• [Aim of the task]
Please take the lines from the one holding "# Minibinder replacements" through the one holding "The binder covers" in the data below and copy them exactly.

Source records
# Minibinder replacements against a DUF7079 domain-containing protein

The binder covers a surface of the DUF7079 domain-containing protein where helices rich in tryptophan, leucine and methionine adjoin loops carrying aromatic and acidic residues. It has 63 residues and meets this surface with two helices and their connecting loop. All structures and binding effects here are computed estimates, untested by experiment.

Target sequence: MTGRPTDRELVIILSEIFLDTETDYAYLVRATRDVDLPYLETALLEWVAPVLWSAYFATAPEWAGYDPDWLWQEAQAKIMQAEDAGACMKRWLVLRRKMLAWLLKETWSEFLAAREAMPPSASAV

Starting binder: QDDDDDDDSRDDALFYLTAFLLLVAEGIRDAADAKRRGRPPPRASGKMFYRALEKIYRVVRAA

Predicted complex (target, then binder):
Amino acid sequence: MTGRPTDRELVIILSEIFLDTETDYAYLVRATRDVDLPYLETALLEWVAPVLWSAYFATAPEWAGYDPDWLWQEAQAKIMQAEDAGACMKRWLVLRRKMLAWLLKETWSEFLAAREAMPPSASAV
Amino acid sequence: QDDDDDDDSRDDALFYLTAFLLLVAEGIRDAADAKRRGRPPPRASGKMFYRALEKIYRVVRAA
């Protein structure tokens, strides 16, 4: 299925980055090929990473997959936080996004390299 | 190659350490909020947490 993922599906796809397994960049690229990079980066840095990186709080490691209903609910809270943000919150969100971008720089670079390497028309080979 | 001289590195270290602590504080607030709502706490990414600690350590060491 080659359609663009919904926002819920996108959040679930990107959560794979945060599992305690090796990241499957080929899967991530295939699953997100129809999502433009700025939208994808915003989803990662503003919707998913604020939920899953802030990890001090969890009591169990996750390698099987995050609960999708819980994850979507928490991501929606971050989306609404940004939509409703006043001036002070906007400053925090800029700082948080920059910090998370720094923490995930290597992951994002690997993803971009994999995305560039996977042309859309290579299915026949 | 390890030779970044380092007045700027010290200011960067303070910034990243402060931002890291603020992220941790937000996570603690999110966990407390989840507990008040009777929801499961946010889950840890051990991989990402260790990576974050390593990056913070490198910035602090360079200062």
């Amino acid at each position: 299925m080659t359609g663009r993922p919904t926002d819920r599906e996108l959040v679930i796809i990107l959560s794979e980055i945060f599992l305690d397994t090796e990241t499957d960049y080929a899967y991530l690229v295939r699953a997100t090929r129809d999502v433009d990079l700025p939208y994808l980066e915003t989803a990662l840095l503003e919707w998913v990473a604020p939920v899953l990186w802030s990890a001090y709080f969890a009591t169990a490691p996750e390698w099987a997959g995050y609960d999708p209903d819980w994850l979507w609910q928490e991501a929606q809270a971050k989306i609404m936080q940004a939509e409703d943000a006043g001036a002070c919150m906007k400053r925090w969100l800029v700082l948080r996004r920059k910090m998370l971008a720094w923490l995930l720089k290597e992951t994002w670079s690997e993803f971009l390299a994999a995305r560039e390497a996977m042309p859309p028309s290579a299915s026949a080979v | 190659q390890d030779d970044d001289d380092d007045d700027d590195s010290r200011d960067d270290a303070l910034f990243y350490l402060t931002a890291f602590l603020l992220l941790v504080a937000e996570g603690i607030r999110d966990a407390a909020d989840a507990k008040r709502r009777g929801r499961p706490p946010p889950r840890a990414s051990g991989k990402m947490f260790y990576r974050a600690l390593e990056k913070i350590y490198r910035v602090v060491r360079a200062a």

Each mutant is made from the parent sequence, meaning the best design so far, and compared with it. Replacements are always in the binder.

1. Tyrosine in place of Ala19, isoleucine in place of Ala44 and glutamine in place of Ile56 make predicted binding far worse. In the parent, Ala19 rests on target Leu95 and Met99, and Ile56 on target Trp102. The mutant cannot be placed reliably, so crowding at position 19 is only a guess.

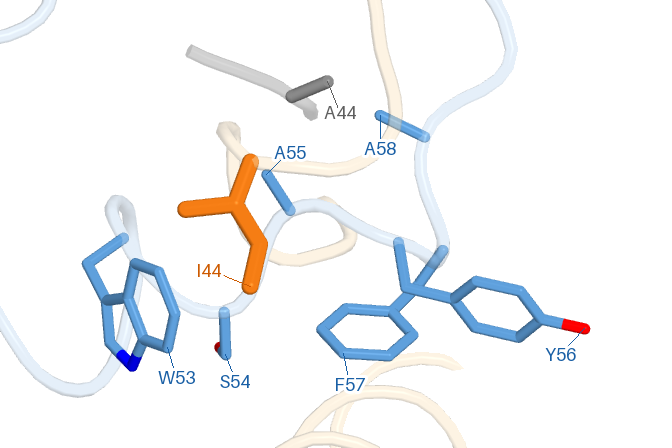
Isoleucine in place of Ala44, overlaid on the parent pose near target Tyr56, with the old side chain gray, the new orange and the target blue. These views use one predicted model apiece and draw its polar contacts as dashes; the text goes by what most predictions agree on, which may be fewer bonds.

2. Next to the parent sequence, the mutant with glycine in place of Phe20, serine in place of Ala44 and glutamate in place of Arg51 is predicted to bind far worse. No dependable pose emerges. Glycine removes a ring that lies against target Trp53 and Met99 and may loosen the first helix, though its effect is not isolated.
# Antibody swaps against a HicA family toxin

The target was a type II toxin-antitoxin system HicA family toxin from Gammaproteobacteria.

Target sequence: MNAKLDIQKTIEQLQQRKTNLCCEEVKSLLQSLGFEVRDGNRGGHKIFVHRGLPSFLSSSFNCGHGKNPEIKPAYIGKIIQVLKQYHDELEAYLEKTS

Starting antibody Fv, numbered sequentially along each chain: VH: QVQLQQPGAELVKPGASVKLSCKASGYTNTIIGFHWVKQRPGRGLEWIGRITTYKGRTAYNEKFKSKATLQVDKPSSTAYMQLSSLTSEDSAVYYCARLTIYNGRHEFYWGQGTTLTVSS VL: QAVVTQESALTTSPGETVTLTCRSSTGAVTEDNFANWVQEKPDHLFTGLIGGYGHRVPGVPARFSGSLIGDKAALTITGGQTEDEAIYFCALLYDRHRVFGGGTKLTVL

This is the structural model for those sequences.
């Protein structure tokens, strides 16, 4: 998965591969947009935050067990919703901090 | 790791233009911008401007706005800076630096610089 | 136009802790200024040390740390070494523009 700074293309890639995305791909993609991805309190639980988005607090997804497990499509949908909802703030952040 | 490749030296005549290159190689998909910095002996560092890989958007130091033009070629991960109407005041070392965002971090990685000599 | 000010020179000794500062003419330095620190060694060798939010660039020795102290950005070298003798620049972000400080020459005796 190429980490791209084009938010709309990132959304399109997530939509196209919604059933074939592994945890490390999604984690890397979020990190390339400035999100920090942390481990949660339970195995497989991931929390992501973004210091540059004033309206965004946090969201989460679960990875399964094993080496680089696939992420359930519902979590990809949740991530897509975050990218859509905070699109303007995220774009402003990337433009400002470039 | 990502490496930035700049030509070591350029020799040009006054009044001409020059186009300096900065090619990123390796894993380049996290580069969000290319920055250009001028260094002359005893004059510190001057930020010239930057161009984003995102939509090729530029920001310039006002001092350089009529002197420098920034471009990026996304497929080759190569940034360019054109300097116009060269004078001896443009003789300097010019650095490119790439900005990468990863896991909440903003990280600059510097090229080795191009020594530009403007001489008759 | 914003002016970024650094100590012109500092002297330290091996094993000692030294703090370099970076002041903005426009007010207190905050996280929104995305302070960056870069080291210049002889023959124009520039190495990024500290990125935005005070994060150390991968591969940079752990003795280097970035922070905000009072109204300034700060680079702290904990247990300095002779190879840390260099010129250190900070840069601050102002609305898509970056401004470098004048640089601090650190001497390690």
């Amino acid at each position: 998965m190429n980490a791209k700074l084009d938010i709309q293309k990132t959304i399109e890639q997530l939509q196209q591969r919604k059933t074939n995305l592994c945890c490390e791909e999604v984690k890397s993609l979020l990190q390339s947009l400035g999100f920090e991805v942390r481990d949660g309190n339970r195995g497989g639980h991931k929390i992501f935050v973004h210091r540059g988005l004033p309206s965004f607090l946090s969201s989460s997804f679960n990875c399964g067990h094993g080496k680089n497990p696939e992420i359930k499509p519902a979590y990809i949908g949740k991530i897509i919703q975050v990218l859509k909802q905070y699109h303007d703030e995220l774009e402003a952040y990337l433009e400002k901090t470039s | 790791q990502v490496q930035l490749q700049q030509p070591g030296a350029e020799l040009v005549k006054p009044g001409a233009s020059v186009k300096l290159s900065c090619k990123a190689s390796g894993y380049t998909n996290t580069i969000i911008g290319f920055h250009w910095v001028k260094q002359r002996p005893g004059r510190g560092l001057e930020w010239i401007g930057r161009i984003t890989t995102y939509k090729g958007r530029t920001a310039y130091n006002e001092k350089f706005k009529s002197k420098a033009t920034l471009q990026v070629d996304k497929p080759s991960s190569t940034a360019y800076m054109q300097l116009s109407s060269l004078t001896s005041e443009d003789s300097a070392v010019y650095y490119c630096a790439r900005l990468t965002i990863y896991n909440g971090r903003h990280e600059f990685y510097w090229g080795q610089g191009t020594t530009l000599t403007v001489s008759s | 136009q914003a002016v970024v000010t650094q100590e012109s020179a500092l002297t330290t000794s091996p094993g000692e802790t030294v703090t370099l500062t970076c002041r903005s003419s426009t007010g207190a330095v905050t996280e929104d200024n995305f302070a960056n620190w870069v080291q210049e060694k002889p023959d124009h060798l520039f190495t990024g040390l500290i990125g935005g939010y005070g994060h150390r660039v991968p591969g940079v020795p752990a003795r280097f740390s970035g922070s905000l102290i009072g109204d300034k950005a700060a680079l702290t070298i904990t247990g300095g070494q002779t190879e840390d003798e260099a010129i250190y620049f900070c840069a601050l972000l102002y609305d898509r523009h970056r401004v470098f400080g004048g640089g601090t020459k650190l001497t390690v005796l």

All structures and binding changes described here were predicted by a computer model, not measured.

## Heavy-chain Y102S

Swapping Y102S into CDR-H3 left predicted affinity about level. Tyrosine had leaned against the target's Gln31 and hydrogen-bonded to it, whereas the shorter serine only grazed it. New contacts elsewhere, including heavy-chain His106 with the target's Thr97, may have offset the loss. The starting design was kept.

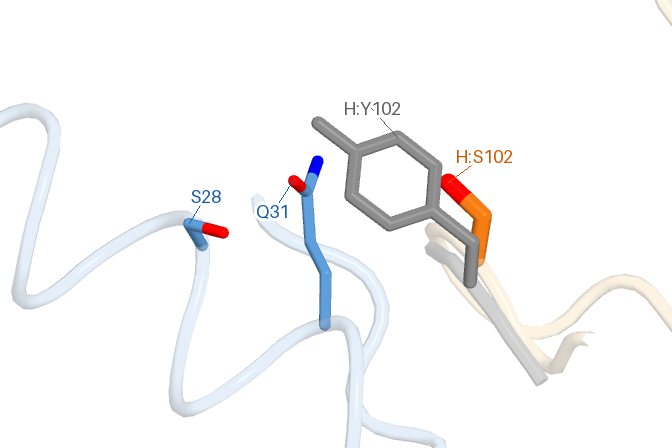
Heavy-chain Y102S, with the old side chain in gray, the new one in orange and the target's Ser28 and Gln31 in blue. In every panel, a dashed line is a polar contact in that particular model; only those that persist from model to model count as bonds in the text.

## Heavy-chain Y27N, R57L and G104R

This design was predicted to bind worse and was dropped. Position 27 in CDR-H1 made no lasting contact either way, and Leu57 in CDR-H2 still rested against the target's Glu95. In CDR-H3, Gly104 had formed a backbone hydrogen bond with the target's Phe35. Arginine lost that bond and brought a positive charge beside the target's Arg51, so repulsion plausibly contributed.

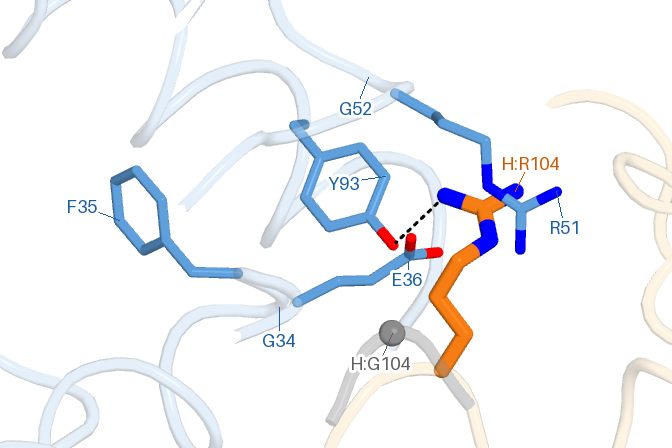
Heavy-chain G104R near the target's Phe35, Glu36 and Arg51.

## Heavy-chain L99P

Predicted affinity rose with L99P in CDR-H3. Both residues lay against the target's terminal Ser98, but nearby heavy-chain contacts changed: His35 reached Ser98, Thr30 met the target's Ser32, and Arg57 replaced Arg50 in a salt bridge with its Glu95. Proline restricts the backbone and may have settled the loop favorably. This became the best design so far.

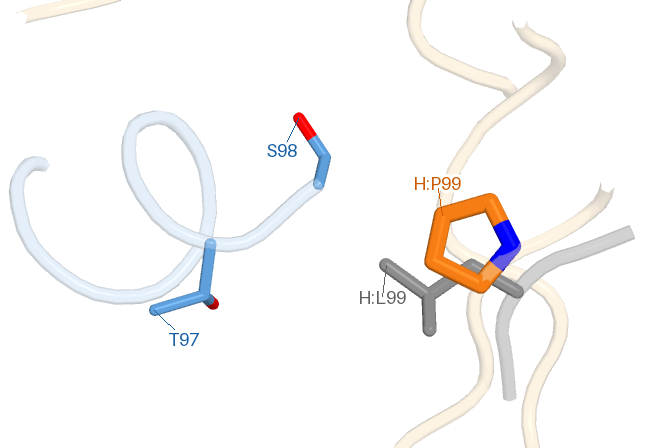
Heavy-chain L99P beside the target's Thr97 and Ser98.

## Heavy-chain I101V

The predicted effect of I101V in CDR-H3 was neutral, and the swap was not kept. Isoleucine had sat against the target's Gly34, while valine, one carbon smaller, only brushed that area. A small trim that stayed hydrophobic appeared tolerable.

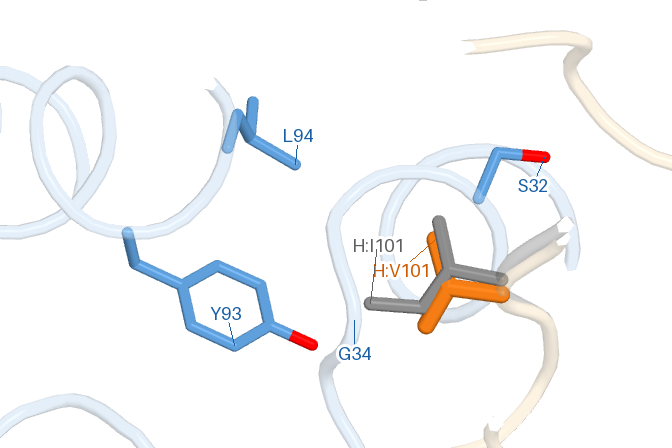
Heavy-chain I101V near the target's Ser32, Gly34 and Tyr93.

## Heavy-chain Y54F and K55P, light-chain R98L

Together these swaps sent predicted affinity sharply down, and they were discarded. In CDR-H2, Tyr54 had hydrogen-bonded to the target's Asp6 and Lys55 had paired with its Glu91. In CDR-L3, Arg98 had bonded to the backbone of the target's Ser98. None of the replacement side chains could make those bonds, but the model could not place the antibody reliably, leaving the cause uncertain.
...
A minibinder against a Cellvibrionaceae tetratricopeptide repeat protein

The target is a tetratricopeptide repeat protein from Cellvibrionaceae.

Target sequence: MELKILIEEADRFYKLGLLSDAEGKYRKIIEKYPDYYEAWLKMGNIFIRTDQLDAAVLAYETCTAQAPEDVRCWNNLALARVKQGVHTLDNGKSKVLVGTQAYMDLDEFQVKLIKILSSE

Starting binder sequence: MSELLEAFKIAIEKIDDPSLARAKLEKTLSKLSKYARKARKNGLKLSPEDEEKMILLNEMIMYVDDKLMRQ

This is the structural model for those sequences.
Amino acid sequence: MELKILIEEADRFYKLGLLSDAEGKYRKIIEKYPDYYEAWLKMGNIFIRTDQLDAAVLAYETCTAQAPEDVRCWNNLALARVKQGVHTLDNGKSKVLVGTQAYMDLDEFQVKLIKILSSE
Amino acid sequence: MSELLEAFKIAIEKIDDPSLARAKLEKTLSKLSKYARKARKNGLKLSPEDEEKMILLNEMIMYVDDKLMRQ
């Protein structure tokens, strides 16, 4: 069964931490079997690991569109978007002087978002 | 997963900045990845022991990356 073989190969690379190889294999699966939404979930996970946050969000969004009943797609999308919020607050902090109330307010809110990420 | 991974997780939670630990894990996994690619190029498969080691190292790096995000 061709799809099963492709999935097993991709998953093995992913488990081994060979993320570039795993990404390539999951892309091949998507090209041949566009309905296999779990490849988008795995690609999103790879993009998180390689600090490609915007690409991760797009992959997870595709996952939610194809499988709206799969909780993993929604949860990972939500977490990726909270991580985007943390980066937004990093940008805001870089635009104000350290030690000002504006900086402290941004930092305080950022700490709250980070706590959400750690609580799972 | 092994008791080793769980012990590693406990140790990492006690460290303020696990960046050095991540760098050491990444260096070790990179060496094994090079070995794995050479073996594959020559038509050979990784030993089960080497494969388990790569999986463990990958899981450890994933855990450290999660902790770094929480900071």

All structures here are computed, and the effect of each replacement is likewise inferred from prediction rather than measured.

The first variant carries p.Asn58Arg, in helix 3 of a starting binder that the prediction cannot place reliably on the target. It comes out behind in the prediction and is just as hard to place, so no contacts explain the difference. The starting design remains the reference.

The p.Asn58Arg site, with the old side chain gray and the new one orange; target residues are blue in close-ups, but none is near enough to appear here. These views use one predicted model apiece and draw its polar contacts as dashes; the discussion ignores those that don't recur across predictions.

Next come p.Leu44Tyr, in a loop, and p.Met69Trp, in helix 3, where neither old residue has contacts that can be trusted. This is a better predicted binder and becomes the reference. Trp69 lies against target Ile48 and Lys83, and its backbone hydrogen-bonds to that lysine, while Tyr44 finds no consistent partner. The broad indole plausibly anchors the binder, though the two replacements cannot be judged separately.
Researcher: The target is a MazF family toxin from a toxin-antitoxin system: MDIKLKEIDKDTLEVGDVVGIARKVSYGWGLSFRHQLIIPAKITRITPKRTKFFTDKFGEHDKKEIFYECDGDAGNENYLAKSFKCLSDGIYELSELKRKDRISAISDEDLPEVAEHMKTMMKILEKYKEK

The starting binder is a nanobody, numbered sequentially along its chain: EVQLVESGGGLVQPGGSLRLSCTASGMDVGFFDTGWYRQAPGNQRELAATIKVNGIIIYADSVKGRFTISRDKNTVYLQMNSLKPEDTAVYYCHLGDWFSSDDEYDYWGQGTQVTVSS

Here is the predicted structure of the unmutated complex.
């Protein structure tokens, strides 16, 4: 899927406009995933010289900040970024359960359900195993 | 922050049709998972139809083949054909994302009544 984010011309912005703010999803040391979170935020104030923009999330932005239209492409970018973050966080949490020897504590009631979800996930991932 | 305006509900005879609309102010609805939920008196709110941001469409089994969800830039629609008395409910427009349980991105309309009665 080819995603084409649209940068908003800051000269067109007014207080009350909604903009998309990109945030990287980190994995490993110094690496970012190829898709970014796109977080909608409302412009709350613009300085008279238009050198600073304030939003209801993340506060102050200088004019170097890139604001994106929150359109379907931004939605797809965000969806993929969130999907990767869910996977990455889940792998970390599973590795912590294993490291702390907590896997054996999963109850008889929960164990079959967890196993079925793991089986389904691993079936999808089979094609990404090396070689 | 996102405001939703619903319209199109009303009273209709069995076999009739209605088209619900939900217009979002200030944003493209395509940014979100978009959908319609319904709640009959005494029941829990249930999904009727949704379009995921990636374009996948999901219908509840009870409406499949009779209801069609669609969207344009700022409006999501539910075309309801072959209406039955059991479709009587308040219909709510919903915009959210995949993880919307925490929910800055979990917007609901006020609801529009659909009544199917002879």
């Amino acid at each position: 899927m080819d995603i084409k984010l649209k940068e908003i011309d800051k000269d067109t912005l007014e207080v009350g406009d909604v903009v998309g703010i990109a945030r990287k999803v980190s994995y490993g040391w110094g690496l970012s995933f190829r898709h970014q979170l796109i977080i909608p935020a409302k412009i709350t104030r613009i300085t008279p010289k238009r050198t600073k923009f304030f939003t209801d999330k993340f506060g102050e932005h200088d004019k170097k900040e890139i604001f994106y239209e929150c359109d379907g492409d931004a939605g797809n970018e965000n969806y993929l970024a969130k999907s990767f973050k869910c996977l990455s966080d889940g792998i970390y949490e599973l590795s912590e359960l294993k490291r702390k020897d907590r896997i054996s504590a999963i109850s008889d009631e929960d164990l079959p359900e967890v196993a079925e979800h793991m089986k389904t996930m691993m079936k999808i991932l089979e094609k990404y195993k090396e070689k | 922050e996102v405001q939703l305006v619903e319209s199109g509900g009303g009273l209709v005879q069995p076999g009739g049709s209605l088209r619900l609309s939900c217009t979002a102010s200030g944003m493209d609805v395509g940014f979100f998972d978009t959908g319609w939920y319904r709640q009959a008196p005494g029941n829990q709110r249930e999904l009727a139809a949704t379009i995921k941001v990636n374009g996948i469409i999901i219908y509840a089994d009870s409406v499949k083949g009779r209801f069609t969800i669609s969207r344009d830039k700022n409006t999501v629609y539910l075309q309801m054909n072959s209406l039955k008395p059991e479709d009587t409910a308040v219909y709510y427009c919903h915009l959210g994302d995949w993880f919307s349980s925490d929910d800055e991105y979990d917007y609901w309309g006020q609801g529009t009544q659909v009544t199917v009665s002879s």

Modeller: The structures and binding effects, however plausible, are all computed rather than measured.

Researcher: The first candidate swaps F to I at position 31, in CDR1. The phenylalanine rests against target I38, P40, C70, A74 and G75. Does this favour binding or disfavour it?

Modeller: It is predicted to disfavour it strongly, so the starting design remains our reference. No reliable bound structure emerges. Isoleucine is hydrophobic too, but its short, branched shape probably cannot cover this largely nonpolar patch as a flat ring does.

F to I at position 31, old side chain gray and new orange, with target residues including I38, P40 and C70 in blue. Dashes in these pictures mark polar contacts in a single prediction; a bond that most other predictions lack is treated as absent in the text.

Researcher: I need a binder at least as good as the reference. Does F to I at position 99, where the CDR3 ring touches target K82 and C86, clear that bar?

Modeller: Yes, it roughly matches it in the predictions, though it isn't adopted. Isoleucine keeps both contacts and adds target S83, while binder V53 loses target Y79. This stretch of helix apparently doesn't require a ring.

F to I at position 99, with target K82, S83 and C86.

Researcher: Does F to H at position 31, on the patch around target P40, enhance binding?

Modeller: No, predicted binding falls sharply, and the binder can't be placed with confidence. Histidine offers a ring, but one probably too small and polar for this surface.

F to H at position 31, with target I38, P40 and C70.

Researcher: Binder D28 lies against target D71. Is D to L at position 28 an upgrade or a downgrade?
==
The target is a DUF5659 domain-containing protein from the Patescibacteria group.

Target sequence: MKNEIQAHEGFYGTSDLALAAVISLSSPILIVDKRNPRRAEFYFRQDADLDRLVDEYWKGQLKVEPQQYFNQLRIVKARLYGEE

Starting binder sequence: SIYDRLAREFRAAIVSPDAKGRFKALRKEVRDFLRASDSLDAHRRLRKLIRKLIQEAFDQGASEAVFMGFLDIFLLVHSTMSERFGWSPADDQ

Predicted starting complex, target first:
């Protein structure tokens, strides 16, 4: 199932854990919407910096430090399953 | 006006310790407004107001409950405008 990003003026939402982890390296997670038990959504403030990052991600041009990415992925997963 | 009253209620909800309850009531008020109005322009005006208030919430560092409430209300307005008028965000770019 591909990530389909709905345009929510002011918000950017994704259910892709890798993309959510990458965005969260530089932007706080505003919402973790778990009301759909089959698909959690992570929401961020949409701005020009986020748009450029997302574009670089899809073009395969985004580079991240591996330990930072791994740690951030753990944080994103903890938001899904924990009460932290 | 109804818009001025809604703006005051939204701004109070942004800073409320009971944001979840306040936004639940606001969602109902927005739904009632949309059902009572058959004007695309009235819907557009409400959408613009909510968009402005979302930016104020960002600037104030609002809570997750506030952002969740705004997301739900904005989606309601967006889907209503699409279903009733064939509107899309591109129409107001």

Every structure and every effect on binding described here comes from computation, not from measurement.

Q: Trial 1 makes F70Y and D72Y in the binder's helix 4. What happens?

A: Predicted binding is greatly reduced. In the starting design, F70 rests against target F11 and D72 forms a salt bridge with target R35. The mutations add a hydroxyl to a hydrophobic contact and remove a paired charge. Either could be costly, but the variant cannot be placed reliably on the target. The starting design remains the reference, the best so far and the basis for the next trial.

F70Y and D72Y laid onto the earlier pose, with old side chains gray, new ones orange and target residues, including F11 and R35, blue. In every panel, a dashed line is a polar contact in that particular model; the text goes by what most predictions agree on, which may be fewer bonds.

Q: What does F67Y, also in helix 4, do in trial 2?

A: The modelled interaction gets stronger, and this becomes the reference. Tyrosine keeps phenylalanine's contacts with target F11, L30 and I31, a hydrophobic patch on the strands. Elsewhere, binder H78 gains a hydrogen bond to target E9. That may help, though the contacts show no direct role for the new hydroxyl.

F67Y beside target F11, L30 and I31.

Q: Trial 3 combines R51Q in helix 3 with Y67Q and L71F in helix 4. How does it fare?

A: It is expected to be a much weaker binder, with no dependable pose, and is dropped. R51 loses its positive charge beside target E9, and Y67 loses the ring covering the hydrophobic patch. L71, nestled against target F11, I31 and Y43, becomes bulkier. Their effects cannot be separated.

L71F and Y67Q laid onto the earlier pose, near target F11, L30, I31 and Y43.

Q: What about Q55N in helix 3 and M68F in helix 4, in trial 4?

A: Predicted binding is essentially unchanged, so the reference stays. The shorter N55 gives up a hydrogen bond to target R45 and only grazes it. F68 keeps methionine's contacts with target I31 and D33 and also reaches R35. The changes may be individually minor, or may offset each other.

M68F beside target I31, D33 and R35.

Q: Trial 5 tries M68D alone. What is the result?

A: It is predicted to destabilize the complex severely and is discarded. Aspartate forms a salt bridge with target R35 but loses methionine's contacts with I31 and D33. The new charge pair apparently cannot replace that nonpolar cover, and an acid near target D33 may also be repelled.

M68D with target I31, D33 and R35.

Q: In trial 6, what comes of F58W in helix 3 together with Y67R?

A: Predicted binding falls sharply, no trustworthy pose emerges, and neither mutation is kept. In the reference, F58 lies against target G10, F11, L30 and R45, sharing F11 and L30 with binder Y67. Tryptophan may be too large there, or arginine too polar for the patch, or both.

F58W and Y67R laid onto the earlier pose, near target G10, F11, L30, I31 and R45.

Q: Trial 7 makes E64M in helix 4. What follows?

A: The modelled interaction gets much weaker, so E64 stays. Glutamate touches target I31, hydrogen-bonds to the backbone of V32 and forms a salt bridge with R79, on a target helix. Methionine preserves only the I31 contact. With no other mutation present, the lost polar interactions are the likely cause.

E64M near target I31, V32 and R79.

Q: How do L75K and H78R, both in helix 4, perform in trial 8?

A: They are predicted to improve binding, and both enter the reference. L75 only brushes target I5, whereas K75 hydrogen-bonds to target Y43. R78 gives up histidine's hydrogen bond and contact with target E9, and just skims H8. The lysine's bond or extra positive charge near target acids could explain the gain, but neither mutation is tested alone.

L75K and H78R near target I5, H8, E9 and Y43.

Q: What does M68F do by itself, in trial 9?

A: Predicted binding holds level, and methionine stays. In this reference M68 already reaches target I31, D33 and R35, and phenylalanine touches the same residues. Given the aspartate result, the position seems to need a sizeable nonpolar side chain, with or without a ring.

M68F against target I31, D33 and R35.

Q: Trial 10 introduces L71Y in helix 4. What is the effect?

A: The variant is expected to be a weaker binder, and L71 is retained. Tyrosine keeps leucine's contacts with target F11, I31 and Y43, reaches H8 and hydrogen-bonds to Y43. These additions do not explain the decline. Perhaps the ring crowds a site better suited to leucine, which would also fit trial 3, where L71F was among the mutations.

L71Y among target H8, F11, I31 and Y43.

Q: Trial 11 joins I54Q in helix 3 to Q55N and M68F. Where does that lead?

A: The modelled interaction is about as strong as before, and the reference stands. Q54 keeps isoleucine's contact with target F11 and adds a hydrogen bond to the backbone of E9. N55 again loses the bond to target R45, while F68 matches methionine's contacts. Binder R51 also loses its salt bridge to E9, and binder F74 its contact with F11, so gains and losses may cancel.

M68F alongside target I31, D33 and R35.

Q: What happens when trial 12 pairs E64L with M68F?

• [Written answer]
# Minibinder replacements against a DUF7079 domain-containing protein

The binder covers a surface of the DUF7079 domain-containing protein where helices rich in tryptophan, leucine and methionine adjoin loops carrying aromatic and acidic residues. It has 63 residues and meets this surface with two helices and their connecting loop. All structures and binding effects here are computed estimates, untested by experiment.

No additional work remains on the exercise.